The main slogan for Expo volunteers is "At your service at Expo," which was written by Lu. "The slogan says 'I am ready to help' directly," he explained. Foreigners will understand that the person wearing the slogan is ready to offer help to them in a friendly manner.
The professor said he has received many other versions from the organizer as translations for slogans, but none of them sounded satisfactory. For example, one translation reads: "World is in front of you. We are by your side." This is like a "mentally challenging puzzle," Lu said.
The organizer likes to say they will "assure social safety" in the Expo site. It was hard to understand. A better expression would be to "maintain law and order."

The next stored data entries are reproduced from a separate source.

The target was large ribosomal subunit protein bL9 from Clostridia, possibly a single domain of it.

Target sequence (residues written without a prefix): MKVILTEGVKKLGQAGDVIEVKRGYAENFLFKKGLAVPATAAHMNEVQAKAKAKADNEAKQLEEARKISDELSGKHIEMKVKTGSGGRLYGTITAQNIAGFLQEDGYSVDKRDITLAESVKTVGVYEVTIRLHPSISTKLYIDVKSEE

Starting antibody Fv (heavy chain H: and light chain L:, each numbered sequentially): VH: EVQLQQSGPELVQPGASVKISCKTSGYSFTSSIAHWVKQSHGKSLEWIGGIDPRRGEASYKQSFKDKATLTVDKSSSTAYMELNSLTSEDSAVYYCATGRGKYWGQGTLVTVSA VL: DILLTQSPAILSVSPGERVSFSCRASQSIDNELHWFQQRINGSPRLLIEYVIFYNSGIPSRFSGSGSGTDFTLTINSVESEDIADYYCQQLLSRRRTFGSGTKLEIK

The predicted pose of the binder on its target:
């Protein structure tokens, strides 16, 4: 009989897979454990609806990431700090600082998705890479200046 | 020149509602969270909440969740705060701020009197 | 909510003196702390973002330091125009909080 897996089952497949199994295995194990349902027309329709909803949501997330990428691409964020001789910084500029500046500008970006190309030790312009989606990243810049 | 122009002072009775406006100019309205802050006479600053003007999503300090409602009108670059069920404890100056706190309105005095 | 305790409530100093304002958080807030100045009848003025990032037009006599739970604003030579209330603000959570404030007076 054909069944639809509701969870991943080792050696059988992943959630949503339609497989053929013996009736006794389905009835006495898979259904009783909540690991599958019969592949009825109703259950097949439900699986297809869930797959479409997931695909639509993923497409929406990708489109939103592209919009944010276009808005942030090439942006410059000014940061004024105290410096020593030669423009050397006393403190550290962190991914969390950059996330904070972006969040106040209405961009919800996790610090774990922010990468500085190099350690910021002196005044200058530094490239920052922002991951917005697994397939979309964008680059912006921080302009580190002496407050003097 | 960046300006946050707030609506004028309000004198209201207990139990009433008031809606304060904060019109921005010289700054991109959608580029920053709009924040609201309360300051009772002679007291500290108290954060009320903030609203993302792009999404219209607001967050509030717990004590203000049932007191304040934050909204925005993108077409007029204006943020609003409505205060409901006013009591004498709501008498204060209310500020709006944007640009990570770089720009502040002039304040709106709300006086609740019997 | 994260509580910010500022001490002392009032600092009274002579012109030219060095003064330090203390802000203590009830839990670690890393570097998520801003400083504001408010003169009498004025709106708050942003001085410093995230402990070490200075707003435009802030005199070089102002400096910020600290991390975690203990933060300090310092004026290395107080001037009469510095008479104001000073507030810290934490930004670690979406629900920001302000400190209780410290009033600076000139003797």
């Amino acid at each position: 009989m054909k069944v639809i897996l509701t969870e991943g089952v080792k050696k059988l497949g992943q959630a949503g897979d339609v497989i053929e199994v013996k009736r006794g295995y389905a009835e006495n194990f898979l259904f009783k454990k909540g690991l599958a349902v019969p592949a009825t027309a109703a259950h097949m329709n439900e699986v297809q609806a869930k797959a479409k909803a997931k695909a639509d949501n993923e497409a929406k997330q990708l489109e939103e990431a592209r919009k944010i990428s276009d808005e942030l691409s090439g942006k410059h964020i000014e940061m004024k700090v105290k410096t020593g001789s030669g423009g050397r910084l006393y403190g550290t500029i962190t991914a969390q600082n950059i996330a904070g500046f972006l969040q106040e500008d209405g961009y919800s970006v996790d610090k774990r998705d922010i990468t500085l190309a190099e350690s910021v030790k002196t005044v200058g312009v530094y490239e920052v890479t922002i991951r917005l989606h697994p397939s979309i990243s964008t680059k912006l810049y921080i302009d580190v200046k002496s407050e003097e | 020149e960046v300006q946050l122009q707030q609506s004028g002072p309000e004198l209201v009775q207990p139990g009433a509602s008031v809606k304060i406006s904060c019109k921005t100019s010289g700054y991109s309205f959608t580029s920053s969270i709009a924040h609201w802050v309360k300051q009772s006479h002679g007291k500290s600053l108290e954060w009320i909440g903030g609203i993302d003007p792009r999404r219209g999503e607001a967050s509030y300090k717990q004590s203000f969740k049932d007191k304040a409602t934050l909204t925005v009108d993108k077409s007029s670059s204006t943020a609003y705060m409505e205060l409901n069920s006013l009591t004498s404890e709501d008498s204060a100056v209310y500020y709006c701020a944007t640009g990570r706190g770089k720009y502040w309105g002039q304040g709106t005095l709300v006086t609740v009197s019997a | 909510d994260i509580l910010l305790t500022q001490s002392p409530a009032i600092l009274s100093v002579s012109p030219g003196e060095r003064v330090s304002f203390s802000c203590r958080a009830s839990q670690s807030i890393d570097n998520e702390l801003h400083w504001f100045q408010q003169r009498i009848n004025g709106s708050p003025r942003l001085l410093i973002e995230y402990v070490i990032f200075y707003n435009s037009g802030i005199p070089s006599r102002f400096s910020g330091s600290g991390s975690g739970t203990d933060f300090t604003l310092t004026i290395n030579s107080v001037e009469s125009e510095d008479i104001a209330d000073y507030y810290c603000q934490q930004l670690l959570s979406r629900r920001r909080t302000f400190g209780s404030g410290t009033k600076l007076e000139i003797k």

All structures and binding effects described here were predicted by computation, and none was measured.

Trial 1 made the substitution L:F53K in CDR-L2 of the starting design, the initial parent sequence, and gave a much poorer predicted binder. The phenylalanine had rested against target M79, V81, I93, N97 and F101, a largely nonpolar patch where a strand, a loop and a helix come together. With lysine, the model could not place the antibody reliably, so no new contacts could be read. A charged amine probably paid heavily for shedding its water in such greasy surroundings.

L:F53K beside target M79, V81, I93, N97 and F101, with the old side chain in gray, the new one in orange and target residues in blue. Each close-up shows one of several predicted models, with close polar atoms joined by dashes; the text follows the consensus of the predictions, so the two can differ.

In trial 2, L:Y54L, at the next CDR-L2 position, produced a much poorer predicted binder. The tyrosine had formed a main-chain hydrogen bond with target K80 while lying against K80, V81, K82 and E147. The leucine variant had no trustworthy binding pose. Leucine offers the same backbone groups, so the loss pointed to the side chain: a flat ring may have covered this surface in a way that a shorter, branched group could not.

Sometimes, it is better to retain the Chinese flavor when translating Chinese idioms and proverbs, because the Expo is to be held in China, Lu suggested. But he reiterated that it should be based on "acceptability," as a basic precondition.
When Lu translated the report into English for the Chinese government to bid for the 2010 event, he came up with a Chinese idiom which literally meant the sea is vast because it accepts all rivers. It could be translated simply into "all inclusive" or "receptive to all external influences," but the Chinese flavor would be lost.

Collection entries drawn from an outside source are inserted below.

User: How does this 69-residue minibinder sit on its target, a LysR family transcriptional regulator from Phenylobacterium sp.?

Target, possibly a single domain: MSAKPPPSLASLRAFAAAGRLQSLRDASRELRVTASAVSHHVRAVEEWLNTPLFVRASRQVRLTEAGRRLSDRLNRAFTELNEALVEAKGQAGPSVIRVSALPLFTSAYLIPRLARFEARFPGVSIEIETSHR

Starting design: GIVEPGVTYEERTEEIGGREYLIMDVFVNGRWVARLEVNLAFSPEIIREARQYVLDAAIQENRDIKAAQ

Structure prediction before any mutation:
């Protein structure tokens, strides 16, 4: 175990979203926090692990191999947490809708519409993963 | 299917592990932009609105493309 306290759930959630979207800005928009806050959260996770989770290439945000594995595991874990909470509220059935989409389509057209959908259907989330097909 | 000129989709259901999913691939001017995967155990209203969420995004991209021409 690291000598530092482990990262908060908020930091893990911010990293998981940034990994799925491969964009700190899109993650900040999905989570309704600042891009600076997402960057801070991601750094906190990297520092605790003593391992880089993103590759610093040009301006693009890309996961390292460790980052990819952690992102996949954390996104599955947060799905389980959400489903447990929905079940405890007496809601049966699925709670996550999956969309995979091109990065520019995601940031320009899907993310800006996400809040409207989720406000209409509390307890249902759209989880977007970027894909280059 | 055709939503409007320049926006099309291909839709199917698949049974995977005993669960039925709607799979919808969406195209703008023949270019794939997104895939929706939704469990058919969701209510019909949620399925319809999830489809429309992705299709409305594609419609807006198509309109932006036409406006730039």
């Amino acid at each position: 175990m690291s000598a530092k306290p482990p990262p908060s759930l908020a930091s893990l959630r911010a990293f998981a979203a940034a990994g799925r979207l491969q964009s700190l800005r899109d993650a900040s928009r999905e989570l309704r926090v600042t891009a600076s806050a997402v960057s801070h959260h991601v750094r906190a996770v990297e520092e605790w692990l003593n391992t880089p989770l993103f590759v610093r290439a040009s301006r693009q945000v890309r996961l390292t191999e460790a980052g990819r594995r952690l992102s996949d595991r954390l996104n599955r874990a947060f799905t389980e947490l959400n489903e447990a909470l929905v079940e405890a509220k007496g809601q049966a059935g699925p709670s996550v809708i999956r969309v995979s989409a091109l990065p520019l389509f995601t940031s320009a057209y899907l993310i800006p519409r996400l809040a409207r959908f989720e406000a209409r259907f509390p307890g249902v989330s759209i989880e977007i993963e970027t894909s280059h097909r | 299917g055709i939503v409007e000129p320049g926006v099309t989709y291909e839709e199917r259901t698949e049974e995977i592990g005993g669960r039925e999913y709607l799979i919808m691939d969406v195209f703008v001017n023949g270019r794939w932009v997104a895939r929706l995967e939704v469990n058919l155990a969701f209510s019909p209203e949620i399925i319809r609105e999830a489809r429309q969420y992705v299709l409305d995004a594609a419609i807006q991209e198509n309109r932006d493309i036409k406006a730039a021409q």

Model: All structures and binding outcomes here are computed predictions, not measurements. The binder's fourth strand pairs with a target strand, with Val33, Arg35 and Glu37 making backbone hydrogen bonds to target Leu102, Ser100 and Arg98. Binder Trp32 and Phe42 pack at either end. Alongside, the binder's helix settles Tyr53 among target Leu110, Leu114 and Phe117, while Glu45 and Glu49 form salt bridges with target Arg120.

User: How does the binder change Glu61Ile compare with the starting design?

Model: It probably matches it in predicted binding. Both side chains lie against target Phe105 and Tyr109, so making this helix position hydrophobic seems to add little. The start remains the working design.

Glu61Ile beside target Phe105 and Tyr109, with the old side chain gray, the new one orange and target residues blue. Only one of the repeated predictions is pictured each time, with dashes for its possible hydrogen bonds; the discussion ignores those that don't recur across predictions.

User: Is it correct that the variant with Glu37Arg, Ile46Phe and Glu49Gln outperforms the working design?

Lu translated it into "Shanghai is like a sea into which all rivers and streams empty out."
Lu suggested Expo volunteers express themselves simply, directly, speak acceptable English and not ask irrelevant questions of foreign visitors. Visitors might be put off if a volunteer kept asking "where are you from" or "why are you coming here."

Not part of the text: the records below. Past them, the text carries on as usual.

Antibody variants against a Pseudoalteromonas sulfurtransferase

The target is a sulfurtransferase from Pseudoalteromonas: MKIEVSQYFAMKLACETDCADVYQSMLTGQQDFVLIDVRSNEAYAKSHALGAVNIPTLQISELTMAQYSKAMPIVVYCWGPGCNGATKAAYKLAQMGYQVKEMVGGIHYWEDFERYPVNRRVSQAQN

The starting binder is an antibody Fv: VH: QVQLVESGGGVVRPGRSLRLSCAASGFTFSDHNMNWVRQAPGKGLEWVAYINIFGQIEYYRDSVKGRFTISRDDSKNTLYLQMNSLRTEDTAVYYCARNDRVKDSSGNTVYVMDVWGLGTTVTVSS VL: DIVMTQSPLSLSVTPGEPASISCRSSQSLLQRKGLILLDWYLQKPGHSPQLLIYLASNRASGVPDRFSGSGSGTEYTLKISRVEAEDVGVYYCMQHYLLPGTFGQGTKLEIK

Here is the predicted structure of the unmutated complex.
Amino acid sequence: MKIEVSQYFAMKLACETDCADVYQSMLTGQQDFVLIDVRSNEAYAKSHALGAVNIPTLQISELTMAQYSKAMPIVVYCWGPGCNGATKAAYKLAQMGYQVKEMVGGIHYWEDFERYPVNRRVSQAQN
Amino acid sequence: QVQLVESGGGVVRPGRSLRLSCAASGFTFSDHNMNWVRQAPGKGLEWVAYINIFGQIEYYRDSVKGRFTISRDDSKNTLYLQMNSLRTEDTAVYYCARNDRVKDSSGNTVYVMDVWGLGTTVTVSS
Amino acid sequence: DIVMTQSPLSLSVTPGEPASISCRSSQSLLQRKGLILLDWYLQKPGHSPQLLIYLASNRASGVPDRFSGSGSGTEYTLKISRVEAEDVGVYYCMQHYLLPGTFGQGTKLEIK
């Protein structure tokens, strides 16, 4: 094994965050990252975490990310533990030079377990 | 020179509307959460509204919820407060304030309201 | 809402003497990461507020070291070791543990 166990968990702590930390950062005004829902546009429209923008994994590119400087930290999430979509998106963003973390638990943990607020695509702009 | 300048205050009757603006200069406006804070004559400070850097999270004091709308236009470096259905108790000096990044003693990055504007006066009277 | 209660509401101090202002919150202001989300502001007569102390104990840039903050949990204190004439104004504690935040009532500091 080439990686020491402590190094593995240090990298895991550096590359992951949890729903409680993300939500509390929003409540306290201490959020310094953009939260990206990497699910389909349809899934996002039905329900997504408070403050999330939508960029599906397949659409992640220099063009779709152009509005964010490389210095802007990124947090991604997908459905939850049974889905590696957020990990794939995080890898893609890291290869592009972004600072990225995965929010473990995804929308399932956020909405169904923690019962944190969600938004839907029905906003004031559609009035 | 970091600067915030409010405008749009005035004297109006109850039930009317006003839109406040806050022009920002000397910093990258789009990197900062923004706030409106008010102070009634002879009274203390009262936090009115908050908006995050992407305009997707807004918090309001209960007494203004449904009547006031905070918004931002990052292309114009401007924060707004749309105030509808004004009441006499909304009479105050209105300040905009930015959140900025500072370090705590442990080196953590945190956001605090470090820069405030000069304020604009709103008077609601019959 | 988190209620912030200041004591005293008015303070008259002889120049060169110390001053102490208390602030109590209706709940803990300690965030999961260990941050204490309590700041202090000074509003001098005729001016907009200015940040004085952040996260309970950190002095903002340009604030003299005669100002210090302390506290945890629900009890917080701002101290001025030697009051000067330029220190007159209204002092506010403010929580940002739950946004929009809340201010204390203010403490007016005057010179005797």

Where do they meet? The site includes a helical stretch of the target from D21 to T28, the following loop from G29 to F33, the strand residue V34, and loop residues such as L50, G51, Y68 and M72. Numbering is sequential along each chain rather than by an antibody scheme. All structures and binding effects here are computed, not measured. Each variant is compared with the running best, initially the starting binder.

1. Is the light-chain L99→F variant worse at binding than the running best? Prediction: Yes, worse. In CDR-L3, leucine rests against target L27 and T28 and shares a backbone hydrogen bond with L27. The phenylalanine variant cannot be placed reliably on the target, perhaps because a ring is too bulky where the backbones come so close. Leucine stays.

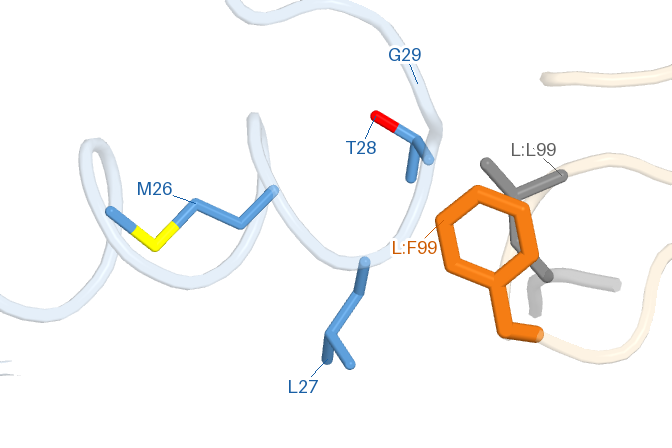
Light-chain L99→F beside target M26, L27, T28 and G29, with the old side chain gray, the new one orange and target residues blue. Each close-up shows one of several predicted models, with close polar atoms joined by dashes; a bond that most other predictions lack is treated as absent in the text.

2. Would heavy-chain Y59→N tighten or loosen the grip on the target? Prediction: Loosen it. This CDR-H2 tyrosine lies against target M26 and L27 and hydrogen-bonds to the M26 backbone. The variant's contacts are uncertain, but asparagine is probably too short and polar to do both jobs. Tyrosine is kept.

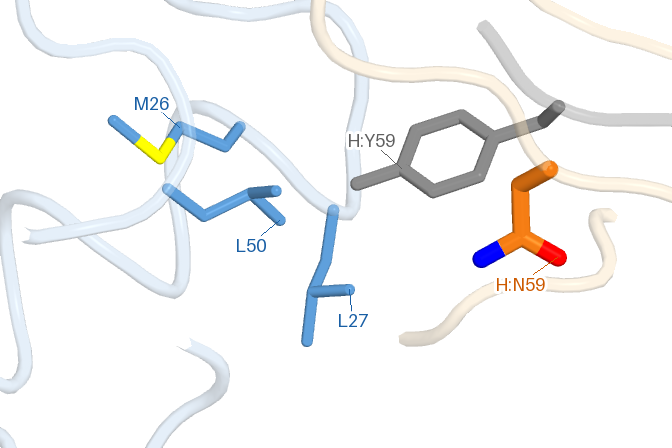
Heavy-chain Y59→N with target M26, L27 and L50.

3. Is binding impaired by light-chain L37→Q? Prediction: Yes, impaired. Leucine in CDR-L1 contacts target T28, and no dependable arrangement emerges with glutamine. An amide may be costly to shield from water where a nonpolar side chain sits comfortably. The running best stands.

Another rule for volunteers is not to assume they know. For example, it would be better to ask foreigners "where do I put the stress" on a word than pronounce a foreigner's name wrongly.
There has been less Chinese Pidgin English in shops and streets across the city, but the language abilities of local people still need to be improved, the professor added.
The number of spelling or grammatical mistakes in public places across the city has scarcely decreased in recent years, according to a survey from the Woodpecker students' association of Shanghai International Studies University.
Students of the Woodpecker association visit local streets and business areas to search for poor English once a month. Although students insist that the managers correct the mistakes whenever they found mistakes, new mistakes appear from time to time, said Han Lingjie, a student who manages the association.
The "woodpeckers" found about 10 mistakes in the Nanjing Road Pedestrian Mall, the most popular downtown business center, in 2007, compared with eight during a recent survey in March, Han said.
The mistakes included spelling mistakes such as "PLOICE" on the gate of a police station and chinglish like "crab pink and small basket" (mini pork bun with crab roe) in the Yuyuan Garden, he said.
Shops, supermarkets and restaurants have the largest number of mistakes.